National consciousness breeds multiracialism and exclusivism hinders it ("Reflect multiracialism in daily life"; Aug 26).
The reality - of Singaporeans accepting other races on a casual and social level, while preferring their own race in personal and political settings - indicates that the quest for multiracialism remains a work in progress.
While logic says that multiracialism is the way forward, our "invisible baggage" - our emotions and prejudices - makes us believe that living among others amounts to losing our individuality and cultural identity.
In order to create an environment conducive for multiracialism, it is vital that we unpack our "baggage".
I was born in Ceylon (now Sri Lanka) in 1946 and grew up in a predominantly Tamil Hindu environment in Jaffna, at a time when superstitions and exclusivism, dictated by caste-based social norms and order, were rampant.
Many of my countrymen came to Singapore and put down roots. Importantly, they also established strong ties with other races and settlers.
Indeed, by the time I came to Singapore in 1975, for all intents and purposes, they were no longer "Jaffna Tamils" but "Singaporean Tamils".
It was at a social gathering at the Ceylon Sports Club in 1975 that former deputy prime minister S. Rajaratnam, on realising that I was a newcomer to the club, asked me jokingly if I had unpacked my "baggage". Those words still ring in my ears.
It is heartening that the primary school Tamil curriculum here includes 30 couplets from the Thirukkural - the most popular Tamil text of secular philosophy - that are complementary to the National Pledge.
Indeed, the core of the Thirukkural is that people are born alike, no one is higher or lower in social status by birth.

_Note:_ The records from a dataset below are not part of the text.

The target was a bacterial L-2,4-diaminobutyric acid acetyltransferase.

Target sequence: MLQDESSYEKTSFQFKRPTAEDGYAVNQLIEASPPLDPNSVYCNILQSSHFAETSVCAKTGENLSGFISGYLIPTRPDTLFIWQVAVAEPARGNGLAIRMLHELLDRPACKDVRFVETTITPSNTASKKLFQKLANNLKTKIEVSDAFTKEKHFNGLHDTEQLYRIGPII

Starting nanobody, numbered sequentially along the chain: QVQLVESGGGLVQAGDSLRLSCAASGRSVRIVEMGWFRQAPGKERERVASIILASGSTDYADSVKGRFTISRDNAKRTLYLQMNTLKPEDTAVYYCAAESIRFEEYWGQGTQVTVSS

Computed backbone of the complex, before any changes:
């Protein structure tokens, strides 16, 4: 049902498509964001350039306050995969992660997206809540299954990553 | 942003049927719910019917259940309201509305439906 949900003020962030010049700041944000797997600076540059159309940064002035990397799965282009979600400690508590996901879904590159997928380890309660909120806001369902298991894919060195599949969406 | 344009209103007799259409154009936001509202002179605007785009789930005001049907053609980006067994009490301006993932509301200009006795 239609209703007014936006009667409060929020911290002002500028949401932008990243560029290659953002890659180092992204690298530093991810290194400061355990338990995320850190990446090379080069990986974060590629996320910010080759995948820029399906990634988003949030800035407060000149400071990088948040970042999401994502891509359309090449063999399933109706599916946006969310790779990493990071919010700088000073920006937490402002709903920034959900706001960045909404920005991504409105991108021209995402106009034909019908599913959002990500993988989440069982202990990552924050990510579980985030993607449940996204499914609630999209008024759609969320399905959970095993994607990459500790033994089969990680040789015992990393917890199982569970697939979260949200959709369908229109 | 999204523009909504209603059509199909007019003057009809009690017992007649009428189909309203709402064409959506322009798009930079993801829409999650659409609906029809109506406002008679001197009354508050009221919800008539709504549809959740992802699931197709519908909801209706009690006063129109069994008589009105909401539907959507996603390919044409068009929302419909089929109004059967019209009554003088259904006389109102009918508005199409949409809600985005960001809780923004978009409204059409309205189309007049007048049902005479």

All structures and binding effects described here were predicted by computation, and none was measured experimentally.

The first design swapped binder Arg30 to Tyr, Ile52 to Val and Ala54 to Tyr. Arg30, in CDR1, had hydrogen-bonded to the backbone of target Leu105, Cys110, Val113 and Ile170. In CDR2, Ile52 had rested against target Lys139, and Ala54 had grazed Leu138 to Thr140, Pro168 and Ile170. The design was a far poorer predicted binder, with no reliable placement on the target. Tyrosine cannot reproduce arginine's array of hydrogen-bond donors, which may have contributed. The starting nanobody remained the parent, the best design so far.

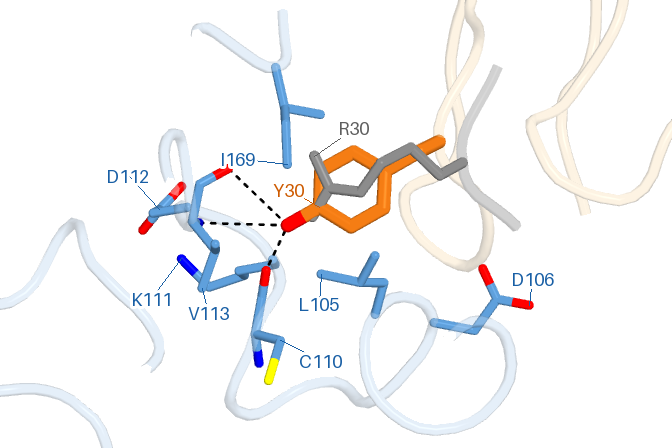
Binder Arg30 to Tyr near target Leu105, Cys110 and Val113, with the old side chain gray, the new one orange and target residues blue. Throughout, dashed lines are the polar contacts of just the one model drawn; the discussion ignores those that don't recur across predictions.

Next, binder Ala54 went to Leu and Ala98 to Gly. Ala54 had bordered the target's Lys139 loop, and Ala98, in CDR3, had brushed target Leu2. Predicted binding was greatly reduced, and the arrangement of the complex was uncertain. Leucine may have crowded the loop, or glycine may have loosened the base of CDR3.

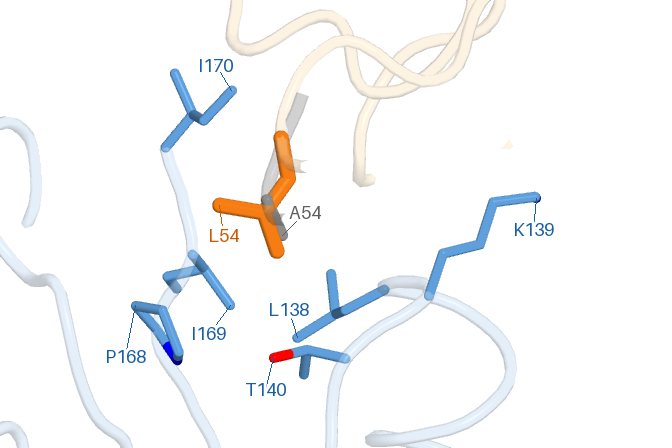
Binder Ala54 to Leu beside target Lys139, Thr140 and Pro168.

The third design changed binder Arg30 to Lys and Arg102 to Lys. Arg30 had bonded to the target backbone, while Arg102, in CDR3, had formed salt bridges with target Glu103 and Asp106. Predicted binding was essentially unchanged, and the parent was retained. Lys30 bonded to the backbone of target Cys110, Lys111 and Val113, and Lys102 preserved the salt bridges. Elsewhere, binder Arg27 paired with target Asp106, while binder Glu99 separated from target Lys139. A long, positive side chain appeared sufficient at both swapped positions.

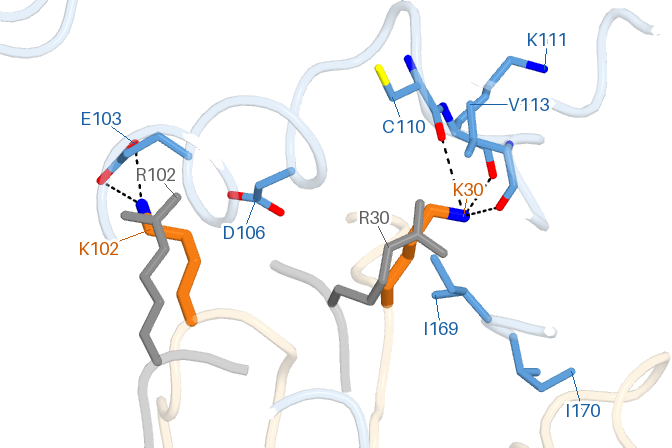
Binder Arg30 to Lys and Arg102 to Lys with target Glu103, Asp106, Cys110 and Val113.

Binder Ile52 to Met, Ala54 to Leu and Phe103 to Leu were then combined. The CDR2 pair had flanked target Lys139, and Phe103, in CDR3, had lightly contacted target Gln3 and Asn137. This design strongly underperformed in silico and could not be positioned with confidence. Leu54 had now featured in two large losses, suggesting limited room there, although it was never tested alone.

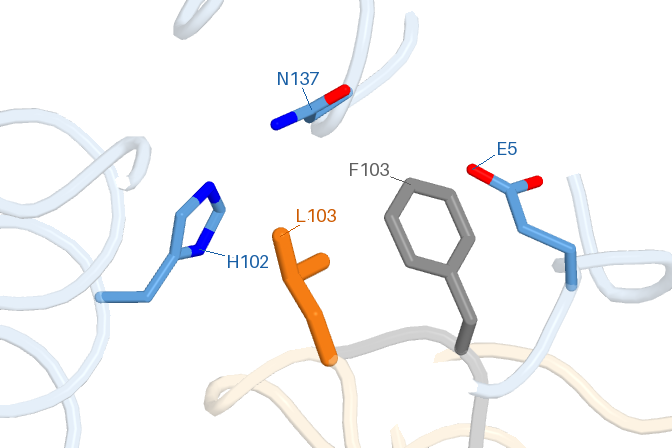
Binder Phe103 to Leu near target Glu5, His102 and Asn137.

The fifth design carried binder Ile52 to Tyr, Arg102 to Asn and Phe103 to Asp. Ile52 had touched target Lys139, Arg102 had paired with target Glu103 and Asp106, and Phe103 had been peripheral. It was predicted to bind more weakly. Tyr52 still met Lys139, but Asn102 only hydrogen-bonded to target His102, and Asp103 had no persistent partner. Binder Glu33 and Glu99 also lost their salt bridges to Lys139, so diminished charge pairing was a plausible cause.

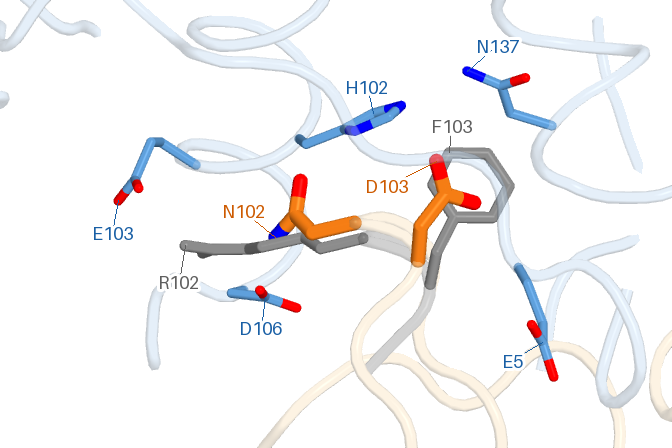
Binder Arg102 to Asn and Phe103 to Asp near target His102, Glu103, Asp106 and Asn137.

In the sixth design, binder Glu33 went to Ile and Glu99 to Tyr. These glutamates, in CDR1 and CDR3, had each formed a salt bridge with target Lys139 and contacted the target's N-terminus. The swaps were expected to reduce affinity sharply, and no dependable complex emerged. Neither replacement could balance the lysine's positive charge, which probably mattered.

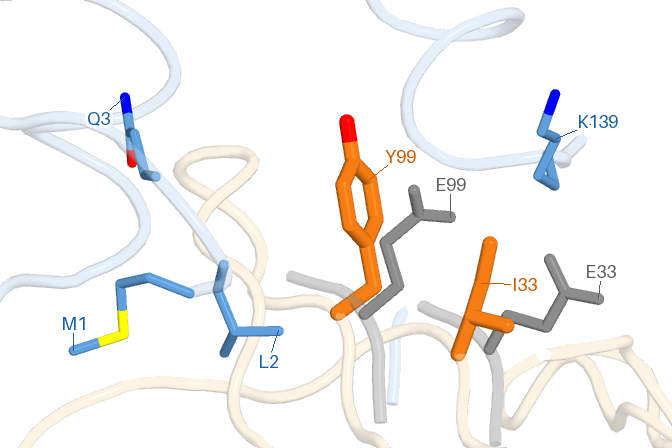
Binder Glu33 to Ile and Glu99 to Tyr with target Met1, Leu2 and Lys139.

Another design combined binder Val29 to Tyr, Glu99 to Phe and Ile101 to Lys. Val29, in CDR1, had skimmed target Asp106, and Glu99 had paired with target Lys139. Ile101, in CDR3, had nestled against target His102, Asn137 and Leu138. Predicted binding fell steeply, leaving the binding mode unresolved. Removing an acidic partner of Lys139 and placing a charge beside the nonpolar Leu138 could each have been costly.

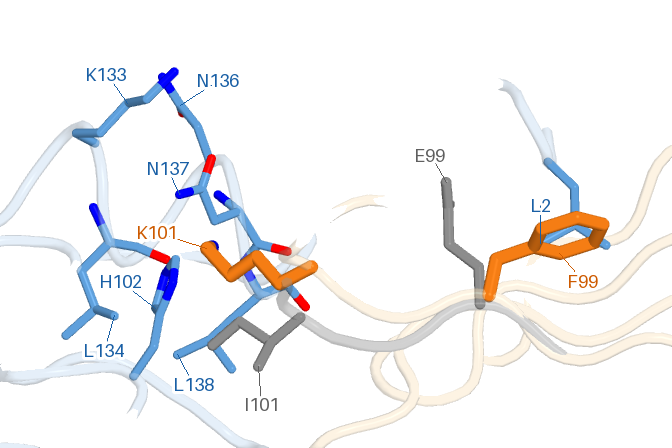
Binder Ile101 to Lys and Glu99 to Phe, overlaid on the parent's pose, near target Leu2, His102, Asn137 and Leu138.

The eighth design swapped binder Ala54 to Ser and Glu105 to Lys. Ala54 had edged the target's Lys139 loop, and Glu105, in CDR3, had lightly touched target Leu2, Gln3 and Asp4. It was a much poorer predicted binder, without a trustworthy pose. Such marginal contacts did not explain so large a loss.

This draws a parallel to the core of the National Pledge - where we pledge ourselves as "one united people".
National consciousness and, hence, multiracialism, is the result of learning - the cornerstones of which are education, communication and upbringing.
Multiracialism weathers the elements best when its roots are planted early on in life.
I agree that thinking of Singapore as a nation for all its people - regardless of race, religion, language, caste, colour, sexual orientation or ability - is the right attitude that is worthy of internalising.